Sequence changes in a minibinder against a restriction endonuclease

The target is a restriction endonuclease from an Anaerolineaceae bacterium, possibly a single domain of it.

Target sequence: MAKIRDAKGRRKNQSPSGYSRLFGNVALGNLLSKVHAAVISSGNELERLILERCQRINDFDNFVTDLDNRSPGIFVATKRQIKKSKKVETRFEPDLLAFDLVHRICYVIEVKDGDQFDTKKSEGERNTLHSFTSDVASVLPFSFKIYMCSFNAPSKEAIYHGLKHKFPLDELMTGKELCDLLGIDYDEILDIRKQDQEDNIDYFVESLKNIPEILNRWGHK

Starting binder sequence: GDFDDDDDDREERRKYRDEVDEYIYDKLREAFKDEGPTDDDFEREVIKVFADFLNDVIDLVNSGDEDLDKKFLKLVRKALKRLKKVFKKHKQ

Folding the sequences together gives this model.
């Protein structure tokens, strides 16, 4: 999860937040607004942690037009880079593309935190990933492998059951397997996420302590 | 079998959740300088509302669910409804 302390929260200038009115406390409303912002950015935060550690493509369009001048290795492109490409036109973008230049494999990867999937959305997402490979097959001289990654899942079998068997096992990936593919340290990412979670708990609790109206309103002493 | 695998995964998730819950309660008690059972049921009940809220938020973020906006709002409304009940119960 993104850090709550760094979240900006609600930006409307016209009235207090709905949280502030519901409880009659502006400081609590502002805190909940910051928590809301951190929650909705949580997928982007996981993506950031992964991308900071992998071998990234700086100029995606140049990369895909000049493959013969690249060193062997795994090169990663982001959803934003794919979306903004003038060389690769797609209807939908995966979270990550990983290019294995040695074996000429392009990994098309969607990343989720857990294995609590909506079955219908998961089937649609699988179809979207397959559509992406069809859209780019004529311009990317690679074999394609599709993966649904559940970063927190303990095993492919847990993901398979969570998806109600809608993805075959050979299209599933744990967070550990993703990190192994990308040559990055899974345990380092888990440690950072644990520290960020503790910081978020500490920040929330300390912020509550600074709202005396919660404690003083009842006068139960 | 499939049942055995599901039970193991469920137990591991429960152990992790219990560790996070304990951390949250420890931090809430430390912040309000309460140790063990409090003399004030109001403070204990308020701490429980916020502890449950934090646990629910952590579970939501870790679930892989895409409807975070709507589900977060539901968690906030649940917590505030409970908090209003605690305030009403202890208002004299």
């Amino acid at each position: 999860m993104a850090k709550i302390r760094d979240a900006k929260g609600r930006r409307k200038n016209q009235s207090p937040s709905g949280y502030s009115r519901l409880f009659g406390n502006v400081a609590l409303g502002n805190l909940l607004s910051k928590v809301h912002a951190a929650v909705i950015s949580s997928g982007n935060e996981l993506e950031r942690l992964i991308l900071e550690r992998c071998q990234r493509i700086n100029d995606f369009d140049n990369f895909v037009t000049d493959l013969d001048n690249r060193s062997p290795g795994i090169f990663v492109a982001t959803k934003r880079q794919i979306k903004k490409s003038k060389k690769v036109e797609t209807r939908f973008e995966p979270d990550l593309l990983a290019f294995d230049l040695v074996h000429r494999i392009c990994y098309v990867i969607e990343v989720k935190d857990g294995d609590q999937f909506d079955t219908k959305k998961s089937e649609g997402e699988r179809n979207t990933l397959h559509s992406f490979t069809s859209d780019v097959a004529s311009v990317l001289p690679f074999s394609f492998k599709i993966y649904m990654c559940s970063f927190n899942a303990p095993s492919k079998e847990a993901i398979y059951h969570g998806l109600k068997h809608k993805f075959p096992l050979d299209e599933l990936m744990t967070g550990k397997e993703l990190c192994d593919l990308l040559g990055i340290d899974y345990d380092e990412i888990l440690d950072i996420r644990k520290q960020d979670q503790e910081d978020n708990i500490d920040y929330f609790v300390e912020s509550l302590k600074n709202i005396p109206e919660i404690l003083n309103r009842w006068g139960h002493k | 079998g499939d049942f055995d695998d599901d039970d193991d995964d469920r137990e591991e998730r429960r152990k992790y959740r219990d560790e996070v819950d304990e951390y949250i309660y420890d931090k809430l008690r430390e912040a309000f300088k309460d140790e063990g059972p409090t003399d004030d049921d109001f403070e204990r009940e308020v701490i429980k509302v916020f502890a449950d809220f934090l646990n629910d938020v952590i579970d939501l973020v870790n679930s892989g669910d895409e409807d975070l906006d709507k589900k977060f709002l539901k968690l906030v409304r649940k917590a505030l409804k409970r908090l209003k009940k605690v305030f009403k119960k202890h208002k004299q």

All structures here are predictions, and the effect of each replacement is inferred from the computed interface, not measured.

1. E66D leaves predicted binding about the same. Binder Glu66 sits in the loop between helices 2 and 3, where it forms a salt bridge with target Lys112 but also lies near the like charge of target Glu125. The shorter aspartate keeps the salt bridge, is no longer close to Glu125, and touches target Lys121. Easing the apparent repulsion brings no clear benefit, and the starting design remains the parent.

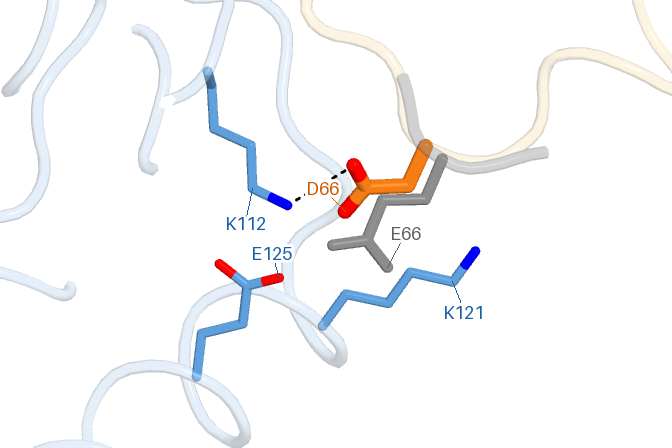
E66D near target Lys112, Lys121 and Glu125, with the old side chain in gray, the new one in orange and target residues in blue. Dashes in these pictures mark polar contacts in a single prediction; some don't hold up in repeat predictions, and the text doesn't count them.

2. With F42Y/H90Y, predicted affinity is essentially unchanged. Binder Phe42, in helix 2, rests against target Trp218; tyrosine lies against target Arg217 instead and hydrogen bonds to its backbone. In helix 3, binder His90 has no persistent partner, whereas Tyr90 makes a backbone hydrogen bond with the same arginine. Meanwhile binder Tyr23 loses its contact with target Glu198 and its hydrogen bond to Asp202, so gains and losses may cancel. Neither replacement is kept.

##########

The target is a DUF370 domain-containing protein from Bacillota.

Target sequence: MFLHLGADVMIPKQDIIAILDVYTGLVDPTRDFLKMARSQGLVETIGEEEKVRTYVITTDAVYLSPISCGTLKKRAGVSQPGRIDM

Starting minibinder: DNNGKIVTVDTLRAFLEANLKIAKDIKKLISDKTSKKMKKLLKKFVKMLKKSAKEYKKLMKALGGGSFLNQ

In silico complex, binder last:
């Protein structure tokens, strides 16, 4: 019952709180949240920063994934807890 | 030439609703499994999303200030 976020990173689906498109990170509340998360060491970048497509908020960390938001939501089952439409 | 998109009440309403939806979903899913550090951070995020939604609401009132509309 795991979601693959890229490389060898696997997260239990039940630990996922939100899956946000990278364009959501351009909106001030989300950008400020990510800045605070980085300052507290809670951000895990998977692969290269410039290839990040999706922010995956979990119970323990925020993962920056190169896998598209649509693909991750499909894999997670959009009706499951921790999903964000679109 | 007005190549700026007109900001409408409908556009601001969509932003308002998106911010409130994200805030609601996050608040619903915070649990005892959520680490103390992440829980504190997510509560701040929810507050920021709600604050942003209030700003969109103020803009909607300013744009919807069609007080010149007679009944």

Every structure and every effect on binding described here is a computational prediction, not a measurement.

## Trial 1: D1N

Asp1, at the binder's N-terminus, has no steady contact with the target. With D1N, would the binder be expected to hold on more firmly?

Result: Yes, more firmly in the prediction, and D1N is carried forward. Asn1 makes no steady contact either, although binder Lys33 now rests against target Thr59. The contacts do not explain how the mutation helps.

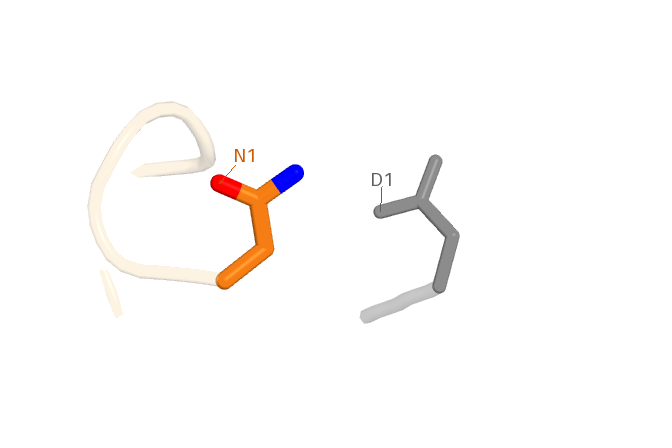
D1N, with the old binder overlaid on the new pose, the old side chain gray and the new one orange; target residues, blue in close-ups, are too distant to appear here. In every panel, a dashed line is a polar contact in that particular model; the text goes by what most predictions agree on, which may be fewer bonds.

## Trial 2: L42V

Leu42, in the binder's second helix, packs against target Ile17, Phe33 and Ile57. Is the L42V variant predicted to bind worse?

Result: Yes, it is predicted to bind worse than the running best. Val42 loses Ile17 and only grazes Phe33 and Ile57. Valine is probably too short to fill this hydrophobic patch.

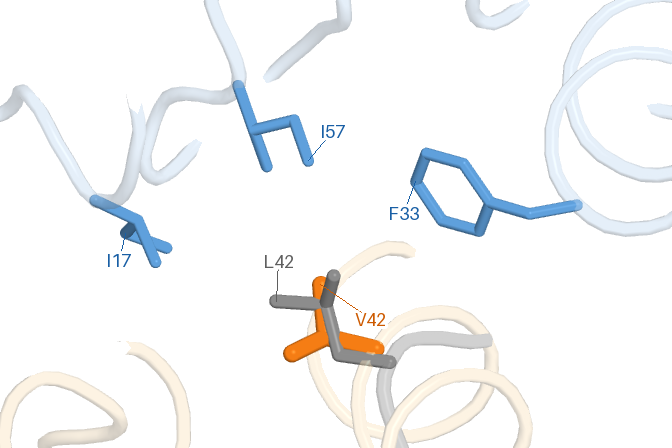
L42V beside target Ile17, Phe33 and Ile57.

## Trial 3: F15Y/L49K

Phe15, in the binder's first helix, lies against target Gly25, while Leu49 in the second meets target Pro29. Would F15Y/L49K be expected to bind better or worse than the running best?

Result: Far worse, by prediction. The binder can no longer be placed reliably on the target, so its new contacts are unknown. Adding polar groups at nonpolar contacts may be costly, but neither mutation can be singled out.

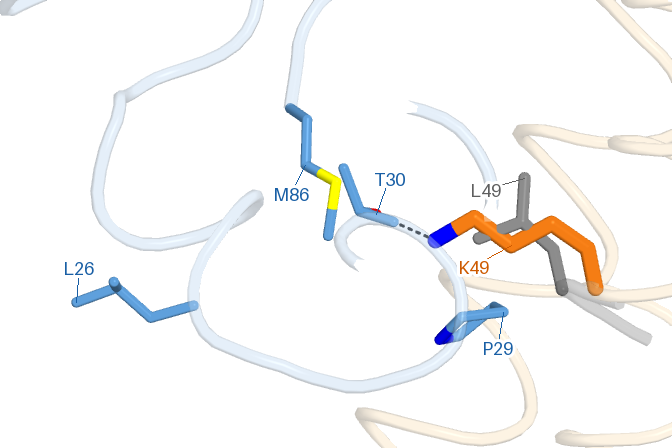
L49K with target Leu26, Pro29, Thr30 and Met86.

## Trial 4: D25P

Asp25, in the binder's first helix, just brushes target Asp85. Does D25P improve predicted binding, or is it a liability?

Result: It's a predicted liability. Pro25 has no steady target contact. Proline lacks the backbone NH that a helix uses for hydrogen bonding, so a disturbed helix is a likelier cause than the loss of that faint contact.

##########

WHAT YOU HAVE TO DO
In the material above, which lines fall between the one holding "Phe15, in the" and the one holding "Result: It's a", inclusive? Print exactly those, with the pictures left out.

RESPONSE TO THE TASK
Phe15, in the binder's first helix, lies against target Gly25, while Leu49 in the second meets target Pro29. Would F15Y/L49K be expected to bind better or worse than the running best?

Result: Far worse, by prediction. The binder can no longer be placed reliably on the target, so its new contacts are unknown. Adding polar groups at nonpolar contacts may be costly, but neither mutation can be singled out.

L49K with target Leu26, Pro29, Thr30 and Met86.

## Trial 4: D25P

Asp25, in the binder's first helix, just brushes target Asp85. Does D25P improve predicted binding, or is it a liability?

Result: It's a predicted liability. Pro25 has no steady target contact. Proline lacks the backbone NH that a helix uses for hydrogen bonding, so a disturbed helix is a likelier cause than the loss of that faint contact.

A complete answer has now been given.